10 Ways Yoga Improves Marriage
- Pranayama (focused breathing) allows us to dissipate anger and frustration by not letting them build. Staying present by focusing on our breath prevents the “always” and “never”s from entering the scene. Whenever I feel myself getting heated, I immediately shift my focus to my breath and it really helps to regain clarity.
- Realizing that emotions and moods are fleeting and that the only constant is our breath. Once you realize this, you will truly recognize that “this too shall pass”, so it is not worth connecting to the unpleasant emotions.
- Lokah samasta sukino bhavantu translates simply to “may all beings everywhere be happy and free.” Remembering this chant and that everybody seeks freedom and happiness allows us to feel more connected to our spouse rather than distanced.
- Meditation during yoga brings clarity to the mind so that disagreements can be more clearly explained without the ego’s relentless defenses spouting anything to win so that you forget your original point.
- More physical flexibility gained from asana certainly never hurt intimacy in a marriage.
- Mental and emotional flexibility by remembering the above mantra helps to realize that your spouse wants to be happy even if they may seek it in different ways than you.

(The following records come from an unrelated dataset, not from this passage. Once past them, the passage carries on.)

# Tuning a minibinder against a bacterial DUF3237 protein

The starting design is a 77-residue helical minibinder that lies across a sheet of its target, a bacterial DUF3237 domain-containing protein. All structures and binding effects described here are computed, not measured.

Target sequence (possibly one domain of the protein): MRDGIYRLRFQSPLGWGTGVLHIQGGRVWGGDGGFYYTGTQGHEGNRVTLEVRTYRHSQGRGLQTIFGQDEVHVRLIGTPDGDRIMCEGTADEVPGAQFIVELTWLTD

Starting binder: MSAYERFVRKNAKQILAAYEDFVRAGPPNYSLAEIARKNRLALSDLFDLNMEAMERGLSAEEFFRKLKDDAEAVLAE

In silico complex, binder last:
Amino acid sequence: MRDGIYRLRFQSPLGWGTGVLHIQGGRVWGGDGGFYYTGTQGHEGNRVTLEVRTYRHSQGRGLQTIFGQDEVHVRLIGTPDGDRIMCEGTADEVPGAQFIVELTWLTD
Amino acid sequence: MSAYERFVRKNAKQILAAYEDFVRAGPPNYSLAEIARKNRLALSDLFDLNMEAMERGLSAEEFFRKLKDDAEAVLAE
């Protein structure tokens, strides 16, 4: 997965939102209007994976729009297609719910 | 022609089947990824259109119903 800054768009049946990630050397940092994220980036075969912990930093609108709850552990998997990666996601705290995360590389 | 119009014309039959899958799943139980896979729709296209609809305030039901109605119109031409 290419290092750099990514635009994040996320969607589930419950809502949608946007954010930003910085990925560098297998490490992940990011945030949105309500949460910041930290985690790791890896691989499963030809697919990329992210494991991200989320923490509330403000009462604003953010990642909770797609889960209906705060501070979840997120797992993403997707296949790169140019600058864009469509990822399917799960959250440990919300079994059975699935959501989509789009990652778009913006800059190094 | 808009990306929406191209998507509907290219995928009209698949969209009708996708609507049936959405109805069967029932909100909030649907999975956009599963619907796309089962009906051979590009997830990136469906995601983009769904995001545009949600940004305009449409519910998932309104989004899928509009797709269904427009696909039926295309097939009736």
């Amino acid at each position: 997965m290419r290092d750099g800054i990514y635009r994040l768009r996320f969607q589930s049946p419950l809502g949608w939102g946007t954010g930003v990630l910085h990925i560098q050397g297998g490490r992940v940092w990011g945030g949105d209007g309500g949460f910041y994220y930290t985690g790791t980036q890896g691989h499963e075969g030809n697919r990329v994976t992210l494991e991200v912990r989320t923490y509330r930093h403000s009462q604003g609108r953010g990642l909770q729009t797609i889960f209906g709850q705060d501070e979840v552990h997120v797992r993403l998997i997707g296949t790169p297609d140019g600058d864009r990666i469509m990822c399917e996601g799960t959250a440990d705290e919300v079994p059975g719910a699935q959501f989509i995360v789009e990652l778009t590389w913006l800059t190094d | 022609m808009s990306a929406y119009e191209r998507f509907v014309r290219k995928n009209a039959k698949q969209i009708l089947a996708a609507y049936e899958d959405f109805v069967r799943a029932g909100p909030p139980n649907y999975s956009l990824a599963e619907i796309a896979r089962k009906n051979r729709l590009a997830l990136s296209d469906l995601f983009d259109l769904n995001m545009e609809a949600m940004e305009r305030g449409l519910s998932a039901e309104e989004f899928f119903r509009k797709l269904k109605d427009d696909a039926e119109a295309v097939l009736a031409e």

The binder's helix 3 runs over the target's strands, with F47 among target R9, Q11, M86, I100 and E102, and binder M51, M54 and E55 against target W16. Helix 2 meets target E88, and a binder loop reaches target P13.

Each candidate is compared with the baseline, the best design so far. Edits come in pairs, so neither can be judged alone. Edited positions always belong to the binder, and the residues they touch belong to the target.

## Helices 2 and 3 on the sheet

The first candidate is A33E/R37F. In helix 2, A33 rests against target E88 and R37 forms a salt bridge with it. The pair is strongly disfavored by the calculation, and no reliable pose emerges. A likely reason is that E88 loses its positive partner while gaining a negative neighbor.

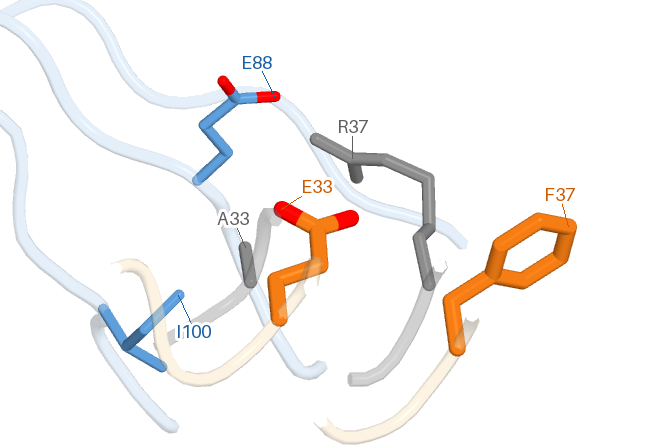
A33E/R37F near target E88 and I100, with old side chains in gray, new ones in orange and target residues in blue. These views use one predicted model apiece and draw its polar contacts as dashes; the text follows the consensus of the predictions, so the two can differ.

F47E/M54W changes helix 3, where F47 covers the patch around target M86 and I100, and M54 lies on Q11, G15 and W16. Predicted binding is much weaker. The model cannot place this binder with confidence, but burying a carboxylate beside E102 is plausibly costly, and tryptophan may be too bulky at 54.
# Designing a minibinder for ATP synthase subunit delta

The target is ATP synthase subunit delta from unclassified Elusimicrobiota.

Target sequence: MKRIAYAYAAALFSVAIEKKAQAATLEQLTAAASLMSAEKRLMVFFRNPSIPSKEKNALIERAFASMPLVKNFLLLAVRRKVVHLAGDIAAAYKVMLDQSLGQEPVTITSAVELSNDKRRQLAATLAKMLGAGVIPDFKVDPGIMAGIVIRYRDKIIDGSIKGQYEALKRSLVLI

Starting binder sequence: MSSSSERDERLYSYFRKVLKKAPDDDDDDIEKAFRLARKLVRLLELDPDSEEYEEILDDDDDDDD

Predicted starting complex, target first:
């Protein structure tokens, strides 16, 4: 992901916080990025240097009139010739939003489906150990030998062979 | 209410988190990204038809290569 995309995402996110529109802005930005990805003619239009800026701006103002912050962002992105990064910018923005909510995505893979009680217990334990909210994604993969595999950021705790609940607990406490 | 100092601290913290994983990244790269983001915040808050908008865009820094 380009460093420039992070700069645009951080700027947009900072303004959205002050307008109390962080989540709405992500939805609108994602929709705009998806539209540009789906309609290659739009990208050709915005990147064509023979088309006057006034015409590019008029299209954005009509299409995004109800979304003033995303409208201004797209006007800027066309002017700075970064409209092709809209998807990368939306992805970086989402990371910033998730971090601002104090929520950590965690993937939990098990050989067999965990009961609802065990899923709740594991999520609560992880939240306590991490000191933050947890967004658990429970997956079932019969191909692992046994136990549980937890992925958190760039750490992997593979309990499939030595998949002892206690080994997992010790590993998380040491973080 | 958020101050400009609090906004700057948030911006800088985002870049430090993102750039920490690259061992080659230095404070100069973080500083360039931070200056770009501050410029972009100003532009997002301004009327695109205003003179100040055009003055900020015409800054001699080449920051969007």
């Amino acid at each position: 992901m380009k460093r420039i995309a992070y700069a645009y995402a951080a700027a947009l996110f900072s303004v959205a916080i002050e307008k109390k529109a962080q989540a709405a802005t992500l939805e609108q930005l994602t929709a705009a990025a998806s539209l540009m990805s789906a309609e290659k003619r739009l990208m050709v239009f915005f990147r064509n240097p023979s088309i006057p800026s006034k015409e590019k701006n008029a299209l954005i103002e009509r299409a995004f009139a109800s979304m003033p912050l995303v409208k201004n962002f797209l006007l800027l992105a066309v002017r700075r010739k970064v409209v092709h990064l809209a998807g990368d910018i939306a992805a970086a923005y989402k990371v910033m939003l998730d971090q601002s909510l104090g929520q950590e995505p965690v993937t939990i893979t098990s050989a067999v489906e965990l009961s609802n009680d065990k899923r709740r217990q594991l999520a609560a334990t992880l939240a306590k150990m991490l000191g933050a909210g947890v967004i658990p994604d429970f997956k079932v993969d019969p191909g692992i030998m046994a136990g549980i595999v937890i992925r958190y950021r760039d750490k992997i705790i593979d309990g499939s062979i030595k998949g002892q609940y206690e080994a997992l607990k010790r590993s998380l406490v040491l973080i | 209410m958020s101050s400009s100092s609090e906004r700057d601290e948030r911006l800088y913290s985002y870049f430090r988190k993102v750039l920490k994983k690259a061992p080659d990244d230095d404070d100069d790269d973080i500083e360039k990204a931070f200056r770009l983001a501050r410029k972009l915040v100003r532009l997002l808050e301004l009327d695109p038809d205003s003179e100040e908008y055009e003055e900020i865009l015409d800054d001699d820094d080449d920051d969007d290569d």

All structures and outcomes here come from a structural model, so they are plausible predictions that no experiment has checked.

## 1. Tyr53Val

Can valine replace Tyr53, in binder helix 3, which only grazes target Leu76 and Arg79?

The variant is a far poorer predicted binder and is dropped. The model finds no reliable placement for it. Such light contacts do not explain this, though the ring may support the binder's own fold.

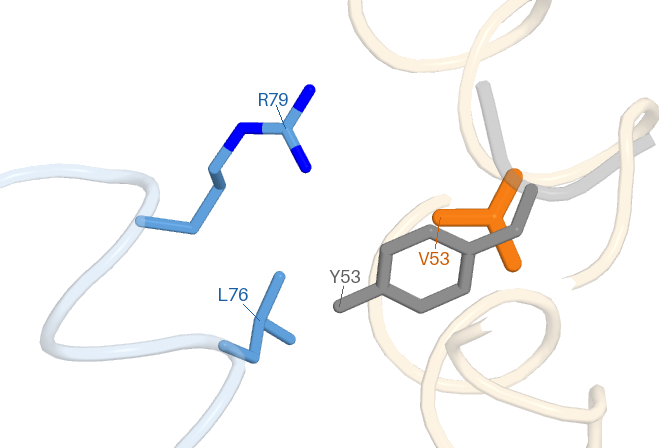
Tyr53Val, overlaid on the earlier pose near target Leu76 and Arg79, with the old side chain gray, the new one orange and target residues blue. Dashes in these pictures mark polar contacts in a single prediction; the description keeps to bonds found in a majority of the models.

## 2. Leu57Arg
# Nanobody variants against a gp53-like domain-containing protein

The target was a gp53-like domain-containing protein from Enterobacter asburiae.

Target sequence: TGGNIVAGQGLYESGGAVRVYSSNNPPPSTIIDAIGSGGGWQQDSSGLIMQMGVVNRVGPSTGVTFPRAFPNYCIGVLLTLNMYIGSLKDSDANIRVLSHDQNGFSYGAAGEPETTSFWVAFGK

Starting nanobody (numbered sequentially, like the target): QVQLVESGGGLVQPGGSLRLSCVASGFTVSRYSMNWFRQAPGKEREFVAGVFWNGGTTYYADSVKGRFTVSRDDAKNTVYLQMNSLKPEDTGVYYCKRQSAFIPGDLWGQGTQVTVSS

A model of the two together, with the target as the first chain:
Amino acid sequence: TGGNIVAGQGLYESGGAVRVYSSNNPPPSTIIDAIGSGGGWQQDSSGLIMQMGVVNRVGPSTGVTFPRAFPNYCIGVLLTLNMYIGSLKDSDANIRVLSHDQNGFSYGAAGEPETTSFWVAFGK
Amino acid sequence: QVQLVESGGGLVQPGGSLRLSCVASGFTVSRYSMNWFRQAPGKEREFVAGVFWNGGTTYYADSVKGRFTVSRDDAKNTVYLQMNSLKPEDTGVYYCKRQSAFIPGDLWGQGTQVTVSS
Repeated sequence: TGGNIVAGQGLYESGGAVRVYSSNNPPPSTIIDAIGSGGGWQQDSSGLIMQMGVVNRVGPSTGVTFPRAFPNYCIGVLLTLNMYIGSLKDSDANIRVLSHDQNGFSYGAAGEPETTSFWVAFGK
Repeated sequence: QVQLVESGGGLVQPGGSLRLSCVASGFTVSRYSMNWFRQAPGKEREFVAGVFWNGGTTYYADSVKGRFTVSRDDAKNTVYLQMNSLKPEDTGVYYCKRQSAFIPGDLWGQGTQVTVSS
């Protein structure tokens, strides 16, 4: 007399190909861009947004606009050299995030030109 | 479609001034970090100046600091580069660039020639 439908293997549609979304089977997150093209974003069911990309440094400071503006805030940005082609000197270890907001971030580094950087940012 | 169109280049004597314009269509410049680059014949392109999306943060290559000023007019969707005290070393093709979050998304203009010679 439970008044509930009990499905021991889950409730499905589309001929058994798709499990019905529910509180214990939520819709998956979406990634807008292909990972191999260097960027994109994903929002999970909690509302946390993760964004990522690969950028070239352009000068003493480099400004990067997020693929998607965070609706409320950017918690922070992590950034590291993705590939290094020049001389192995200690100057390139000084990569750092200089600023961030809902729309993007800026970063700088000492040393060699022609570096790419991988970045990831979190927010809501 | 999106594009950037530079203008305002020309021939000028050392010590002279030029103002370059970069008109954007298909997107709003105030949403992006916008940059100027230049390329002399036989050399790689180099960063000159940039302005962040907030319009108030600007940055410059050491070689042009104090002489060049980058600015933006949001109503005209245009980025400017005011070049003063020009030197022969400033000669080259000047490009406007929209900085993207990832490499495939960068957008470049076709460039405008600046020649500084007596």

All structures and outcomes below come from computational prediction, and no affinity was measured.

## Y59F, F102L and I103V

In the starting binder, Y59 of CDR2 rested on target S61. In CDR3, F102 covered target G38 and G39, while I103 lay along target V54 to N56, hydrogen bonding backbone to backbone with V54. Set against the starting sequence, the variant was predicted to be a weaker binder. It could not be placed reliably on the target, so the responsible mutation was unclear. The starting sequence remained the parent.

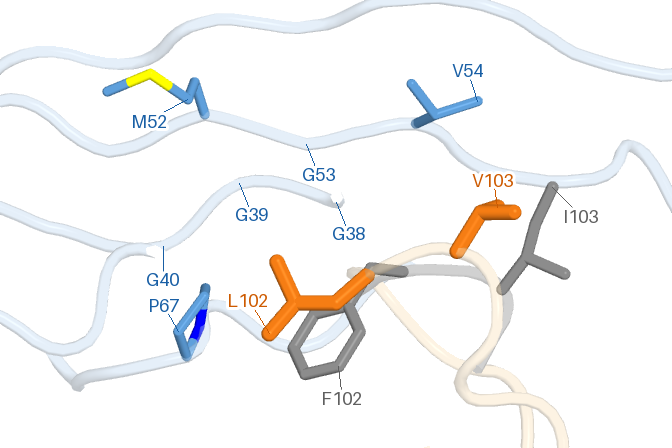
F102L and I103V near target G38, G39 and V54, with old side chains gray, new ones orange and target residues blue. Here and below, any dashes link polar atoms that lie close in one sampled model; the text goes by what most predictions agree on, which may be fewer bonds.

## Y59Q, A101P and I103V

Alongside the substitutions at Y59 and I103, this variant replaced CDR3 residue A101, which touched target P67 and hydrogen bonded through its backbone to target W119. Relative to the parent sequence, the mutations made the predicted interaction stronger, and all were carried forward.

Flexibility breeds tolerance.
- Staying present allows a marriage to move forward. Most partners have at some point said or done something to the other that they regret. Staying present allows one to forgive past mistakes and not project into the future.
- Connecting to the divine within us all, whether you call it God, Oneness, or anything else, allows love to flow more freely to fellow humans, including your spouse. This love for your spouse deepens and enriches marriage.
- Letting go of the ego, even if for brief moments each day allows each of us to let go of our insecurities, seeing ourselves as part of a greater divine thereby allowing us to be true and honest in our relationships.
- Lifting the heart in asana and in life through meditation, pranayama, letting go and seeking the divine bring about a lightness opening us up to more joy and laughter. In day-to-day life in marriage, especially with children, it is easy to get caught up in the “business” of family life which can weigh us down. Lightening up and laughing in marriage is a key to a lifetime of happiness.